The ovaries (located on either side of the uterus) and testes (suspended outside the body in the scrotum) produce sex hormones that drive puberty, fertility, and sexual function.

Some Glands Do Both Jobs

A few organs act as both endocrine and exocrine glands at the same time. The pancreas is the best-known example. It sits behind your stomach and has two completely separate systems running side by side. Its exocrine cells produce digestive enzymes and send them through a duct into your small intestine. Meanwhile, scattered clusters of endocrine cells called islets of Langerhans release hormones directly into the bloodstream. These islets contain at least five different cell types, the most important being the ones that produce insulin (which lowers blood sugar) and glucagon (which raises it). When these endocrine cells malfunction, the result is diabetes.
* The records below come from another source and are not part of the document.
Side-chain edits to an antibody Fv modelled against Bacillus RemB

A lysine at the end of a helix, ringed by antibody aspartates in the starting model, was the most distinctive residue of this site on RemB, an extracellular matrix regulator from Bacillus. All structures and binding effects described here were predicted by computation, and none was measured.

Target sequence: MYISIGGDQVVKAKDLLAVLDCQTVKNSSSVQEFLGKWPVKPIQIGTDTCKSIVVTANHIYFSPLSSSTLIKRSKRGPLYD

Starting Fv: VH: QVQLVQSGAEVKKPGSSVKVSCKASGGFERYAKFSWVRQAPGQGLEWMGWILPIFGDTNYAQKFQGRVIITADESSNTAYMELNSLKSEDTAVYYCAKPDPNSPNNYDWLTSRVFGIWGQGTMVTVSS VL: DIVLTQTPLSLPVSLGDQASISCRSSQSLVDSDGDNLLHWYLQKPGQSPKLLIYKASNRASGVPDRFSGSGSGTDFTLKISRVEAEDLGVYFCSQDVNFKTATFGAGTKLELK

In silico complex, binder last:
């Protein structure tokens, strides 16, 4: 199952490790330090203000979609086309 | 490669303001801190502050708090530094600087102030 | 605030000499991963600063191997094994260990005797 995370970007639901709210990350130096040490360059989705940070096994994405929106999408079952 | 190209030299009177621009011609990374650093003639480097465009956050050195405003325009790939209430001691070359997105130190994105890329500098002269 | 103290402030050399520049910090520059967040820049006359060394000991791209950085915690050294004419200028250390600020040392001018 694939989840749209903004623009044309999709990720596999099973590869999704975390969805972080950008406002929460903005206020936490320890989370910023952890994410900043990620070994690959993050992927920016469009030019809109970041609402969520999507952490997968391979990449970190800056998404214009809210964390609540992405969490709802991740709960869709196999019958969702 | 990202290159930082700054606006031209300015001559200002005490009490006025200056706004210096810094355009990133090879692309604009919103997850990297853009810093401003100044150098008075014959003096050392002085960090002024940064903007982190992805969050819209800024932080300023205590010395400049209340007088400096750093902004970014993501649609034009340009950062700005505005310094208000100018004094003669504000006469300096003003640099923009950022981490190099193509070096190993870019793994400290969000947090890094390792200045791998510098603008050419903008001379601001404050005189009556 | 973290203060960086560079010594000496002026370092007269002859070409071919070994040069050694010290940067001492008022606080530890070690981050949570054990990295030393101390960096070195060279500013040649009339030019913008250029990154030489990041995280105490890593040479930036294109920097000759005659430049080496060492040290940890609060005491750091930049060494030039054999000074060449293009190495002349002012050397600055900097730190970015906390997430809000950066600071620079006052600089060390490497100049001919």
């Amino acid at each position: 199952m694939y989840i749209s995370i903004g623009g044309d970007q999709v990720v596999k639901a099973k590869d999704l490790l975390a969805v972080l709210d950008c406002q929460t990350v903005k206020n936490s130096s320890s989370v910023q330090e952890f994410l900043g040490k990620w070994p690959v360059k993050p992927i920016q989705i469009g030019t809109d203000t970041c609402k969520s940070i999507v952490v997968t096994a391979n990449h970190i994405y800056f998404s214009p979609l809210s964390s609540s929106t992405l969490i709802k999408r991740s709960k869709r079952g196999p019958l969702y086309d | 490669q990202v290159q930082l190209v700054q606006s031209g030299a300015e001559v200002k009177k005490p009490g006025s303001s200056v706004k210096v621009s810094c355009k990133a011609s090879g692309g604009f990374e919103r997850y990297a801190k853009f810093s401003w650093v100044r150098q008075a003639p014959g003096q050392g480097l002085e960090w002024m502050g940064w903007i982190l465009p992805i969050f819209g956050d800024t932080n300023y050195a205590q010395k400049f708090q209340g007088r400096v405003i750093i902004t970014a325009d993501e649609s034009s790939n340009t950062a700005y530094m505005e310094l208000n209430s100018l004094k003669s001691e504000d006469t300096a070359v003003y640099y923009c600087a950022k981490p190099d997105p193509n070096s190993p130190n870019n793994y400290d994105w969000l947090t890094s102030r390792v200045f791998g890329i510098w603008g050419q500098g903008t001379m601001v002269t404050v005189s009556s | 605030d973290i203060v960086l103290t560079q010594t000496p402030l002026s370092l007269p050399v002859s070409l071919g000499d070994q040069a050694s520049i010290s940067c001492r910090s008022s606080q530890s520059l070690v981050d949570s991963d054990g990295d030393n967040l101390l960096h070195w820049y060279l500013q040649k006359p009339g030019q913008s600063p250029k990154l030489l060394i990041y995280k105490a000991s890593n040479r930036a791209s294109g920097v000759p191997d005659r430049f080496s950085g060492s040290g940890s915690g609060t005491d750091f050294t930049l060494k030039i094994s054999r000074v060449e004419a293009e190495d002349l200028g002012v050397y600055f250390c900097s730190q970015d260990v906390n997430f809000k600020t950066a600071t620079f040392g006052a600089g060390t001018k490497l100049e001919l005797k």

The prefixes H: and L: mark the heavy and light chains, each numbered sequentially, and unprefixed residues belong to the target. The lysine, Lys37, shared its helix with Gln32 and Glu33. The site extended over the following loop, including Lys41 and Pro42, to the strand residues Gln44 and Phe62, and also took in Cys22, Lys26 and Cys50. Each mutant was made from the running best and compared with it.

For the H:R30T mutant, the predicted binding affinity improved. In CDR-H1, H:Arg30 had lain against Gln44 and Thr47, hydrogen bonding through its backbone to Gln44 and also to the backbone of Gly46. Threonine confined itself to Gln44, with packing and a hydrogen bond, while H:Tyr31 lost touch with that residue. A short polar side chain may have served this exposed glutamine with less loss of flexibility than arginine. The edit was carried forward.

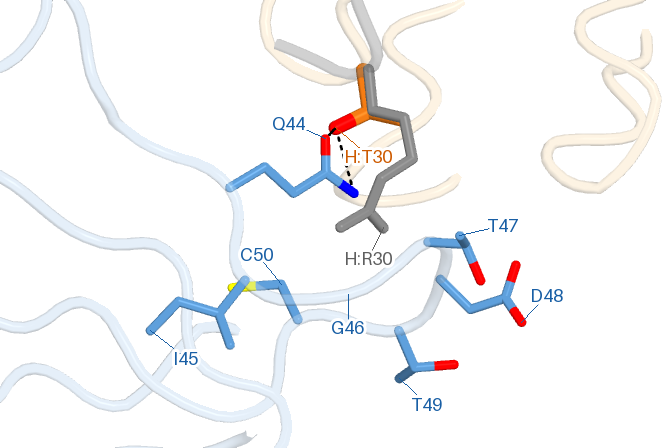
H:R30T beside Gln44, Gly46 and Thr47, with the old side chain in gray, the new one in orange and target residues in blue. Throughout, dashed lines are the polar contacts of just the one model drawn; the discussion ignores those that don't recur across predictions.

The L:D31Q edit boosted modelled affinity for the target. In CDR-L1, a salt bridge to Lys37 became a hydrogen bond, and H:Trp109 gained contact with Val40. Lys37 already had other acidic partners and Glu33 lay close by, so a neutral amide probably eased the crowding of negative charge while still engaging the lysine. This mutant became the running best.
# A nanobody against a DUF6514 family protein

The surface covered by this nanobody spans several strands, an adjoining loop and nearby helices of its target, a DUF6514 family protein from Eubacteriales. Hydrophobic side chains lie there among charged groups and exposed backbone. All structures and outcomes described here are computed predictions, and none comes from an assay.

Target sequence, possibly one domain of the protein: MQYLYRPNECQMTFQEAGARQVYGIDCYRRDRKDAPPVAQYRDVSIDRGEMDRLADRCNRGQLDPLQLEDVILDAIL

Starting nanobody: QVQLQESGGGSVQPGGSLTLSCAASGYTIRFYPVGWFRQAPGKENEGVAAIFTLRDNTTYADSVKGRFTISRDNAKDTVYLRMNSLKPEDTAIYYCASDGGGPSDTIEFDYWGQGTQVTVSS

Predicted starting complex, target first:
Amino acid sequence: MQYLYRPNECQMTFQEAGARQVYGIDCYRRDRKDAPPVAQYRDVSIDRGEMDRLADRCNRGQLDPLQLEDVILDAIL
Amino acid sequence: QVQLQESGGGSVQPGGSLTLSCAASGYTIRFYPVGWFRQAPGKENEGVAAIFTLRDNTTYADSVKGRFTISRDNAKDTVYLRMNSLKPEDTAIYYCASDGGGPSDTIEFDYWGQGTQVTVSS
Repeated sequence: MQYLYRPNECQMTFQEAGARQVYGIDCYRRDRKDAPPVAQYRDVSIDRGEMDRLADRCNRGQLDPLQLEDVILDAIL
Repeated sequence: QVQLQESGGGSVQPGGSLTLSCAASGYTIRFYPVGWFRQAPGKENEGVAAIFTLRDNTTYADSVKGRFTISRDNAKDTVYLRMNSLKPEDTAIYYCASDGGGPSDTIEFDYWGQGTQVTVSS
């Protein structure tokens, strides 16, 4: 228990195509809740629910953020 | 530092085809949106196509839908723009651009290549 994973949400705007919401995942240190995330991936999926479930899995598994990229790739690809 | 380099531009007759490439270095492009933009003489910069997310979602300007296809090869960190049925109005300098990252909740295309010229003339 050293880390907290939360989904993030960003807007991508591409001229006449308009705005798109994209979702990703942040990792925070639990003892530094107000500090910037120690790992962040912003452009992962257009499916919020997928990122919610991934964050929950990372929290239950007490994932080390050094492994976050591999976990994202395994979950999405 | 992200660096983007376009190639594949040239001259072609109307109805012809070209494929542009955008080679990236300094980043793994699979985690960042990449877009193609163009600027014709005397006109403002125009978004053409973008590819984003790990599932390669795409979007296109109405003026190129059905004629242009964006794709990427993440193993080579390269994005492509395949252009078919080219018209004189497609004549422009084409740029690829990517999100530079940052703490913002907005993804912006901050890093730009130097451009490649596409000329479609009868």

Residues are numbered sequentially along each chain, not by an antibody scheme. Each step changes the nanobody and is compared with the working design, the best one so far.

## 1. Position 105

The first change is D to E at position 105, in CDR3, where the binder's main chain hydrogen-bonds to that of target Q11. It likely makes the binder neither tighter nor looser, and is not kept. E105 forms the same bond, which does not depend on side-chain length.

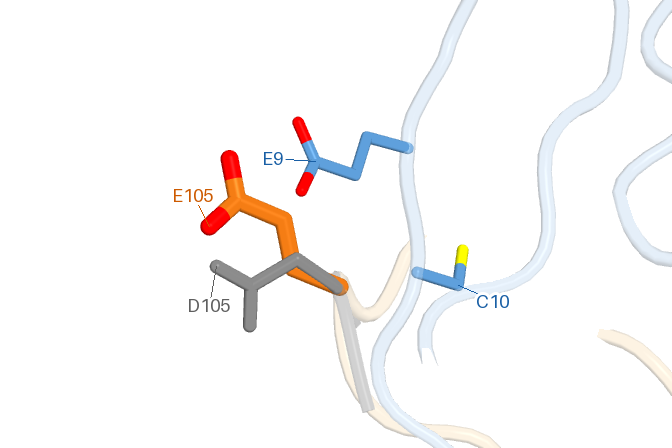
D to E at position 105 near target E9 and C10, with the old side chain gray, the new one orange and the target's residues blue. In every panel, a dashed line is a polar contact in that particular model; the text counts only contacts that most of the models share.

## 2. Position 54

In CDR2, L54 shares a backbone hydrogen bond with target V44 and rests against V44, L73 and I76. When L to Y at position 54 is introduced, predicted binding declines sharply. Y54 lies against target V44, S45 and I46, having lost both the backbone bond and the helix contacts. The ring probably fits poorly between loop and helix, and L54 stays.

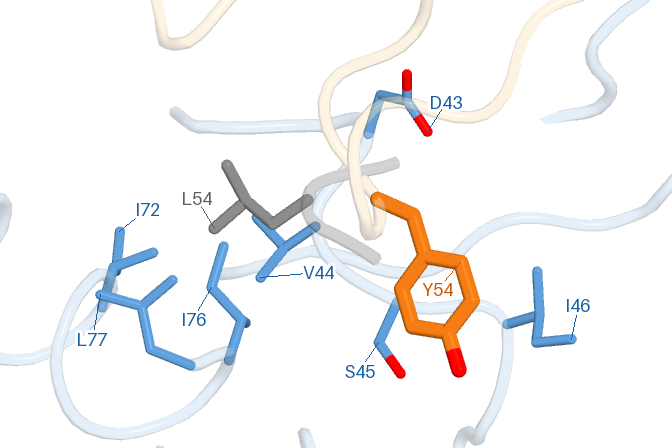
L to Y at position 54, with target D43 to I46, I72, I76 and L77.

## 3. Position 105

What Happens When Glands Malfunction

Gland problems generally come down to producing too much or too little of a substance. Overproduction is called hypersecretion, and underproduction is called hyposecretion. Either one can cause significant health problems depending on which gland is affected.
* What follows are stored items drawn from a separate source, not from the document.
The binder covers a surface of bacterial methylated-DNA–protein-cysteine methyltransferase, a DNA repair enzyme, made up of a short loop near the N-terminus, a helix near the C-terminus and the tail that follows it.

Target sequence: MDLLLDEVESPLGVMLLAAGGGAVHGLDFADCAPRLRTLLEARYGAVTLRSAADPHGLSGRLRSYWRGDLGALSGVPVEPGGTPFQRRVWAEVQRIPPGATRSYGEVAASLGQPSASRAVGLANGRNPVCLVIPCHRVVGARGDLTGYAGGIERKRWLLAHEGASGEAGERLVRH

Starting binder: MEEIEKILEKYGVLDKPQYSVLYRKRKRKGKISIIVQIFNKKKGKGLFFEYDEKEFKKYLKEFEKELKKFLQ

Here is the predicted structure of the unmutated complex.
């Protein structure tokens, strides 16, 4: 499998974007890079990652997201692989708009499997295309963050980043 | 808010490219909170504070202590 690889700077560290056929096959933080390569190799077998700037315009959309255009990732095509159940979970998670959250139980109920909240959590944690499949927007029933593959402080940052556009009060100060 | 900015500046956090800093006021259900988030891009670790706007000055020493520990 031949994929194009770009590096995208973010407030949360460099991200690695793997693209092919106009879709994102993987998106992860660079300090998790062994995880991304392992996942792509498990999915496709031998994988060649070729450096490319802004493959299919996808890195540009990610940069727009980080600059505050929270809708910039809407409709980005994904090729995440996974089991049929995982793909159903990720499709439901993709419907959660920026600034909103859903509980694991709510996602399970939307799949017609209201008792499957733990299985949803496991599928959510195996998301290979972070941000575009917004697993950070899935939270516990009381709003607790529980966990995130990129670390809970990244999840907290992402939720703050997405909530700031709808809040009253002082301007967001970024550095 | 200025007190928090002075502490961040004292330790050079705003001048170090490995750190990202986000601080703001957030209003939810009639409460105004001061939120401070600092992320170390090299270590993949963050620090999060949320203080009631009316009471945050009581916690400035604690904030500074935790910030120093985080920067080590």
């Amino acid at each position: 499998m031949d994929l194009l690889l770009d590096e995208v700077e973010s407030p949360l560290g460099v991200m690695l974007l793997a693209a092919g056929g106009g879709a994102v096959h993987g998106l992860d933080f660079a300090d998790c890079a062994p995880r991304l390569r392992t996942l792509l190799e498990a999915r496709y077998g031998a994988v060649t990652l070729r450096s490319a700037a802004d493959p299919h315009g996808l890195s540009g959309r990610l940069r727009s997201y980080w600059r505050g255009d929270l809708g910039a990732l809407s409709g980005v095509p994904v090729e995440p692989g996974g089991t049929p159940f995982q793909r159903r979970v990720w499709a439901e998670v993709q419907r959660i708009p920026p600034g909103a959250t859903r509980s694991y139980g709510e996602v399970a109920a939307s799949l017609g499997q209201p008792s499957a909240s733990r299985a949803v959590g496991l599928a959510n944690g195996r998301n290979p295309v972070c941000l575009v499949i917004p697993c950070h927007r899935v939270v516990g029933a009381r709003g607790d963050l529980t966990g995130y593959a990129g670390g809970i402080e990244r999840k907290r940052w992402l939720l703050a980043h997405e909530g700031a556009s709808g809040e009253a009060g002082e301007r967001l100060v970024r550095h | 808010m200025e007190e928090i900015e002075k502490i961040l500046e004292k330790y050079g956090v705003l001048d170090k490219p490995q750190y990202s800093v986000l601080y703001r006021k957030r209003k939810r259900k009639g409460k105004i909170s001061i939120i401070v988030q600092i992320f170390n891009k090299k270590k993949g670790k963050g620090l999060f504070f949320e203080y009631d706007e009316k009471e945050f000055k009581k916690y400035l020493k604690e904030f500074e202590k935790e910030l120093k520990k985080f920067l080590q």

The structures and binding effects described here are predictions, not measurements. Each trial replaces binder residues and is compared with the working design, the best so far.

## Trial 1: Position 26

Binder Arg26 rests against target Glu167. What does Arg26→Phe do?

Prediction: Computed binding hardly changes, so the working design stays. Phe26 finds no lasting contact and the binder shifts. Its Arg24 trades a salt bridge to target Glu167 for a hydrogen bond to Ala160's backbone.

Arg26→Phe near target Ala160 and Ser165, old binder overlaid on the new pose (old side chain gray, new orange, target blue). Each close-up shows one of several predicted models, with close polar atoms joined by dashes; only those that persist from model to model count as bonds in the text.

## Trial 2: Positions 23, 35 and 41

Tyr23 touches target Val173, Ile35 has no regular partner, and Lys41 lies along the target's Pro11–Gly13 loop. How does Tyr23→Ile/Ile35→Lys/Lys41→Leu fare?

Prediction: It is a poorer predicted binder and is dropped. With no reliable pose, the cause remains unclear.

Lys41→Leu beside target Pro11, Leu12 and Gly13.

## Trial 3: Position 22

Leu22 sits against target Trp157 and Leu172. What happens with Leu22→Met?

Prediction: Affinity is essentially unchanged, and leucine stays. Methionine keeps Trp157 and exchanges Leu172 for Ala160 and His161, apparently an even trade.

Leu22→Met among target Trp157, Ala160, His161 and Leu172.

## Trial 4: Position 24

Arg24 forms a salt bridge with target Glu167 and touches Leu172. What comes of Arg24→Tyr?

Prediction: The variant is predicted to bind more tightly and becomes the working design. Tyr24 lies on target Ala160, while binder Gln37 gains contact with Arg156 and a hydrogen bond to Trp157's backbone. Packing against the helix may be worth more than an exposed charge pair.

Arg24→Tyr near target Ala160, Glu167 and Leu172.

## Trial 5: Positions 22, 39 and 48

An underactive thyroid, for instance, is one of the most common glandular disorders worldwide. A 2021 global analysis found that endocrine and metabolic disorders affected nearly 476 million people globally, with diabetes, obesity, and thyroid conditions leading the count. The incidence that year alone was roughly 79.5 million new cases. These numbers reflect how central glands are to overall health: when one gland drifts out of balance, the effects ripple through multiple body systems.

Thyroid function is typically checked with a blood test that measures how much thyroid-stimulating hormone (TSH) your pituitary gland is sending out. If the pituitary is calling loudly for more thyroid hormone, your TSH will be high, signaling an underactive thyroid. If it barely needs to ask, your TSH will be low, suggesting an overactive one. Research from the American Thyroid Association suggests that the healthiest outcomes are associated with TSH levels in the middle-to-upper portion of the normal range, paired with free T4 levels in the lower-to-middle range.

Common Exocrine Gland Issues

Exocrine glands cause their own set of familiar problems. Blocked or overactive sebaceous glands contribute to acne. Dry eye occurs when your tear glands don’t produce enough fluid. Salivary gland stones can block a duct and cause painful swelling in your jaw. Cystic fibrosis, a genetic condition, causes exocrine glands throughout the body to produce abnormally thick, sticky secretions that clog the lungs and digestive tract.

Sweat gland disorders range from excessive sweating (hyperhidrosis) to virtually no sweating at all, which can be dangerous because it removes your body’s primary cooling mechanism. The pancreas’s exocrine side can also fail, leading to poor fat digestion and nutrient absorption when it stops producing enough digestive enzymes.

How Glands Communicate With Each Other

Your endocrine glands don’t work in isolation. They form an interconnected signaling network where one gland’s output influences another. The hypothalamus, a region at the base of your brain, acts as the bridge between your nervous system and your endocrine system. It sends signals to the pituitary gland, which in turn sends hormones to the thyroid, adrenals, and reproductive organs. Those glands then report back: when hormone levels rise high enough, the pituitary receives the signal and dials down its stimulation. This feedback loop keeps hormone levels within a tight range.

This layered communication system is why a single gland problem can produce symptoms that seem unrelated. A pituitary tumor, for example, can disrupt thyroid function, adrenal output, and reproductive hormones all at once, because it sits at the top of the command chain. Understanding that glands operate as a network, not as isolated organs, helps explain why doctors sometimes need to test several hormone levels to pinpoint the source of a problem.